Friday, April 15, 2011

Graphene turns spin doctor

grapheneA flow of electrons (green arrows) magnetises graphene in the opposite directions to the left and to the right from the current flow.Science/A
Single-atom carbon sheets could be ideal for spintronics.
The ultra-thin form of carbon known as graphene has been hailed as a wonder material because of its exceptional electrical, thermal and mechanical properties. It now appears to have just the qualities needed to make ultra-fast electronic circuits that utilize the spin as well as the charge of electrons.
Graphene is a layer of carbon one atom thick arranged in a hexagonal lattice. Discovered in 2004 by Andre Geim and Konstantin Novoselov of Manchester University, UK, who used sticky tape to remove slivers of graphite from pencil lead, its enormous strength, high thermal conductivity and unique electronic properties have spawned a huge amount of both fundamental and applied research and earned its discoverers the Nobel prize in physics last year.
In the latest work, published today in Science, Geim and an international team of colleagues show that graphene could be used to make a new generation of so-called 'spintronic' devices. Conventional silicon chips encode binary data using the presence or absence of electric charge, but there is a limit to how small such chips can be made because of the heat generated by electrical currents. The idea of spintronics is to use not only electrons' charge but also their inherent angular momentum, or spin, which can be either 'up' or 'down'. That should yield devices that are smaller and faster, thanks to the fact that an electron's spin can be changed much more quickly than charge can flow round a circuit.

Magnetic magic

In practice, however, it is difficult to build components that can simultaneously inject, manipulate and then read out currents based on electron spin. One way to do this is to combine semiconductors with magnetic materials, with the latter injecting spin-polarized currents into the former, but finding materials that are compatible with one another is extremely tricky. It would be better if the three-step process could be carried out in a single material. Graphene appears to fit that bill.
Geim and colleagues passed an electric current between two electrodes placed about a millionth of a metre apart on a graphene sheet and then measured the voltage across a region of the sheet about ten millionths of a metre from the electrodes. In any other material, that voltage would be close to zero, because currents straying from the path between the two electrodes become progressively weaker the farther away they get.
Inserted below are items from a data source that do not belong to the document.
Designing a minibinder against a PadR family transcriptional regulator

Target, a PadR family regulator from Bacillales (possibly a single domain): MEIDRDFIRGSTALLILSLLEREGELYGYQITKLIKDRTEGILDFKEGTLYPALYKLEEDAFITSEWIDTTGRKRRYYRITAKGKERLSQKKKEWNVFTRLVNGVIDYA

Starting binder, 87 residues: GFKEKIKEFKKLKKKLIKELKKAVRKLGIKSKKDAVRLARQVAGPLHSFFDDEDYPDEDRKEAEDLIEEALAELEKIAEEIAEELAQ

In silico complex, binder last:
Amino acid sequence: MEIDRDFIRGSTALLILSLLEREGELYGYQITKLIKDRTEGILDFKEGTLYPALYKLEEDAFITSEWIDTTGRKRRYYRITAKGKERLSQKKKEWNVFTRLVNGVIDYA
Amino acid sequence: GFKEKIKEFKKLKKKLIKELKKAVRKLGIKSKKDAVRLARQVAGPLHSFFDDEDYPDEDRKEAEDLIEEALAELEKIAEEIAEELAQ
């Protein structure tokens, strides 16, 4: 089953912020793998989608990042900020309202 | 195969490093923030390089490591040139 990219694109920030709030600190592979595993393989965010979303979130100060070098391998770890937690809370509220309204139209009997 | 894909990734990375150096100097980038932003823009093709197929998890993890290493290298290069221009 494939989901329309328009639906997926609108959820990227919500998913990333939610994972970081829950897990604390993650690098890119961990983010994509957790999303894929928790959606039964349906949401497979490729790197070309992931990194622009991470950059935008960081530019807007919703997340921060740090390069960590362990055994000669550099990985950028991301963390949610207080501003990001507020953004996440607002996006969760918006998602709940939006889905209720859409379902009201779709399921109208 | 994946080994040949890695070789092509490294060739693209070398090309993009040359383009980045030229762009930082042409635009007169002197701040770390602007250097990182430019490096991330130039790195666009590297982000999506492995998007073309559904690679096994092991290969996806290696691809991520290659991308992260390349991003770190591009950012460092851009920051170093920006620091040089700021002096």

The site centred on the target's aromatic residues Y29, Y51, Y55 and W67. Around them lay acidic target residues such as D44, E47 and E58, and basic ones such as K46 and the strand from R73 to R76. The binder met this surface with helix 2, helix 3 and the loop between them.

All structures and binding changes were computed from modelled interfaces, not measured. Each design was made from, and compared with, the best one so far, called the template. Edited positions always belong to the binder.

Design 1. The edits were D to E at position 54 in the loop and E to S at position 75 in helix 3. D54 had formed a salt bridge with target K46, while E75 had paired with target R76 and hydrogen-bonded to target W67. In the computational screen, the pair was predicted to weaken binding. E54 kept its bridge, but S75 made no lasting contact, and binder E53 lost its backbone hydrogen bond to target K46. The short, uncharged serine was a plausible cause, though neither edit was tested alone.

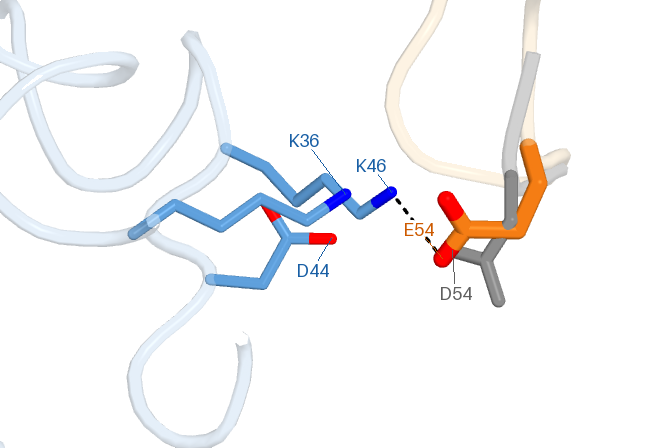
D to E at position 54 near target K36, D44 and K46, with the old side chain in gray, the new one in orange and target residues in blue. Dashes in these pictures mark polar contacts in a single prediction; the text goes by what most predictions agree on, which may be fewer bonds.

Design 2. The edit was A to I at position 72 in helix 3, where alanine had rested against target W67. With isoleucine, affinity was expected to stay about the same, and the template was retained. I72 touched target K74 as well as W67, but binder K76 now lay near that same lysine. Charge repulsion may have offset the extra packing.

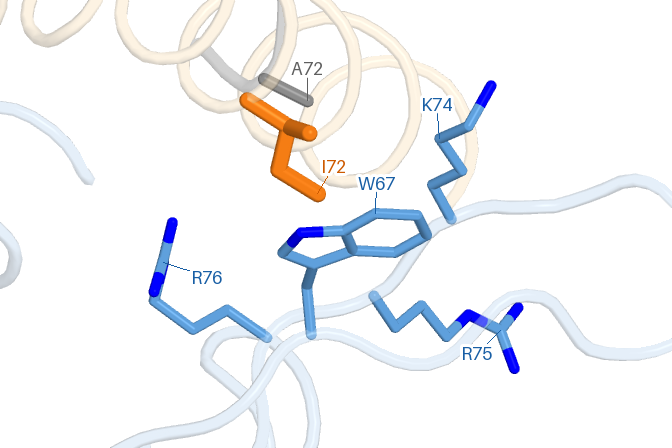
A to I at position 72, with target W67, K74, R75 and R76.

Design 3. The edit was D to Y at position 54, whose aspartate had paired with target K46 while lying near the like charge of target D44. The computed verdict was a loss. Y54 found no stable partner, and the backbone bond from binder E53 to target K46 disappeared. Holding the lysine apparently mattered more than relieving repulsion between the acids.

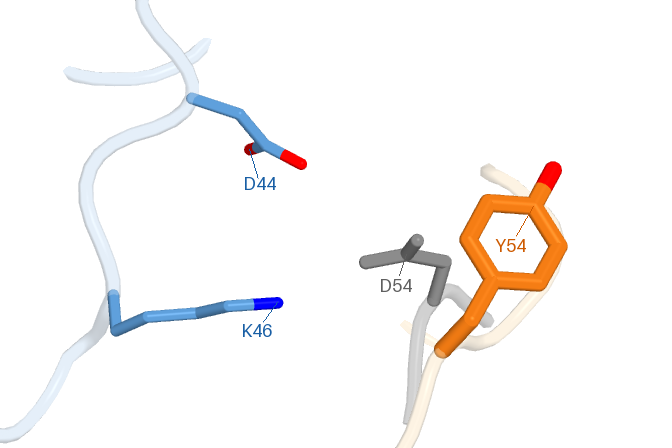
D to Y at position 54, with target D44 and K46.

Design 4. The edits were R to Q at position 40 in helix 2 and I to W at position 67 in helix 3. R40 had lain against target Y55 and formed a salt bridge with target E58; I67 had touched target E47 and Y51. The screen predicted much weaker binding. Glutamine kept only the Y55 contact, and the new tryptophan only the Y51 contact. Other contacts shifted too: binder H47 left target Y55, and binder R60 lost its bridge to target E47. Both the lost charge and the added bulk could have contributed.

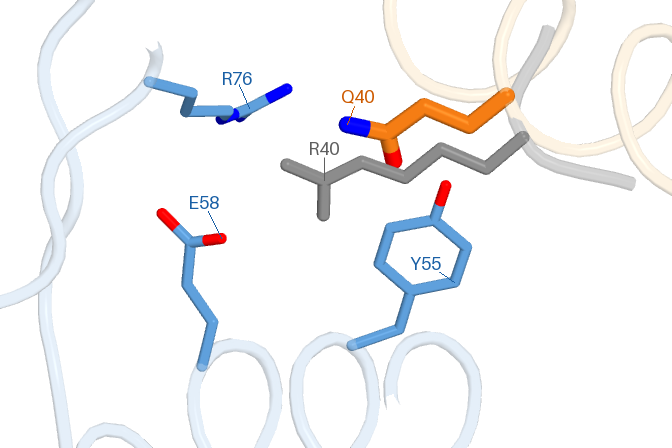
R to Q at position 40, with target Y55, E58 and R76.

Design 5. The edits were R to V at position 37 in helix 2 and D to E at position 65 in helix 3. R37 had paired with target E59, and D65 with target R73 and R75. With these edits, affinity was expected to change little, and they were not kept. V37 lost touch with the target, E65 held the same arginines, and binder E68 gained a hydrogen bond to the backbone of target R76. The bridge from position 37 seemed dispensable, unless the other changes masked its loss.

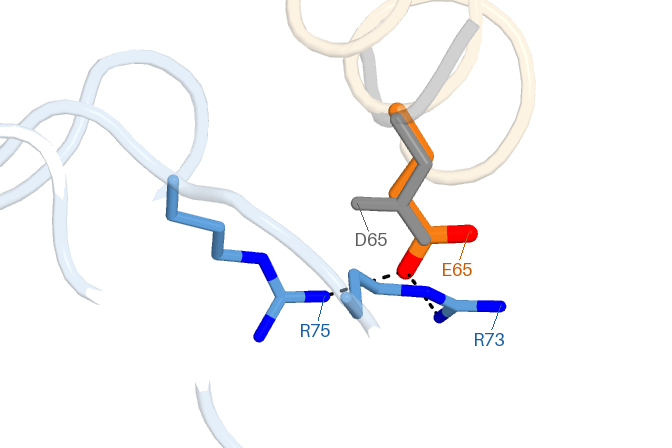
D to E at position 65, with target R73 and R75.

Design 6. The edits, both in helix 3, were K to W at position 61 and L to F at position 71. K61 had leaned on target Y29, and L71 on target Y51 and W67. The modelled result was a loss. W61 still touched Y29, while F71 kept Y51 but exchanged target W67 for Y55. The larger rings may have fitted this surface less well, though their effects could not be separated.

But the researchers found that when they applied a magnetic field across the graphene sheet there was in fact a significant voltage.
This, they say, is evidence of spin currents. What they believe is happening is that the magnetic field creates an imbalance in the number of spin-up and spin-down electrons, because it becomes energetically favourable for more of one type to line up with the field. Conversely, the field creates an opposite imbalance in the spin of electron vacancies, or holes. At the same time, the magnetic field exerts a force on the electrons and holes, as it would on any current flowing through a conductor, pushing them away from the current path.

Sensing spin

Team member Leonid Levitov at the Massachusetts Institute of Technology in Cambridge explains that because the electrons and holes are pushed in the same direction there is no net movement of charge, but because both types of carrier have the same spin (as a hole can be thought of as an anti-electron) then there is a flow of spin. And, he says, just as an electric current travelling in an antenna generates an electromagnetic field that can generate a current in another antenna some distance away, so too a spin-current generated from a voltage can return the favour and induce a new voltage far from the original.
Levitov points out that their experiment does not provide direct proof that graphene can generate spin currents. But he maintains that he and his colleagues have analysed all other possible explanations and found them wanting.
The practical applications of the work could be limited, Geim admits. Having to apply a magnetic field is a disadvantage, because it means that spintronic devices made of graphene could then be sensitive to unintended sources of magnetism. But he believes that graphene could yield much stronger and longer-lasting spin currents than other materials that naturally possess a spin-charge correlation and therefore do not require a magnetic field.
David Awschalom of the University of California, Santa Barbara, who was not involved with the work, believes that the experimental results "unveil an intriguing mechanism for electrically driving spin transport in graphene". And he says that the technique "may have interesting applications within both sensing and spintronics".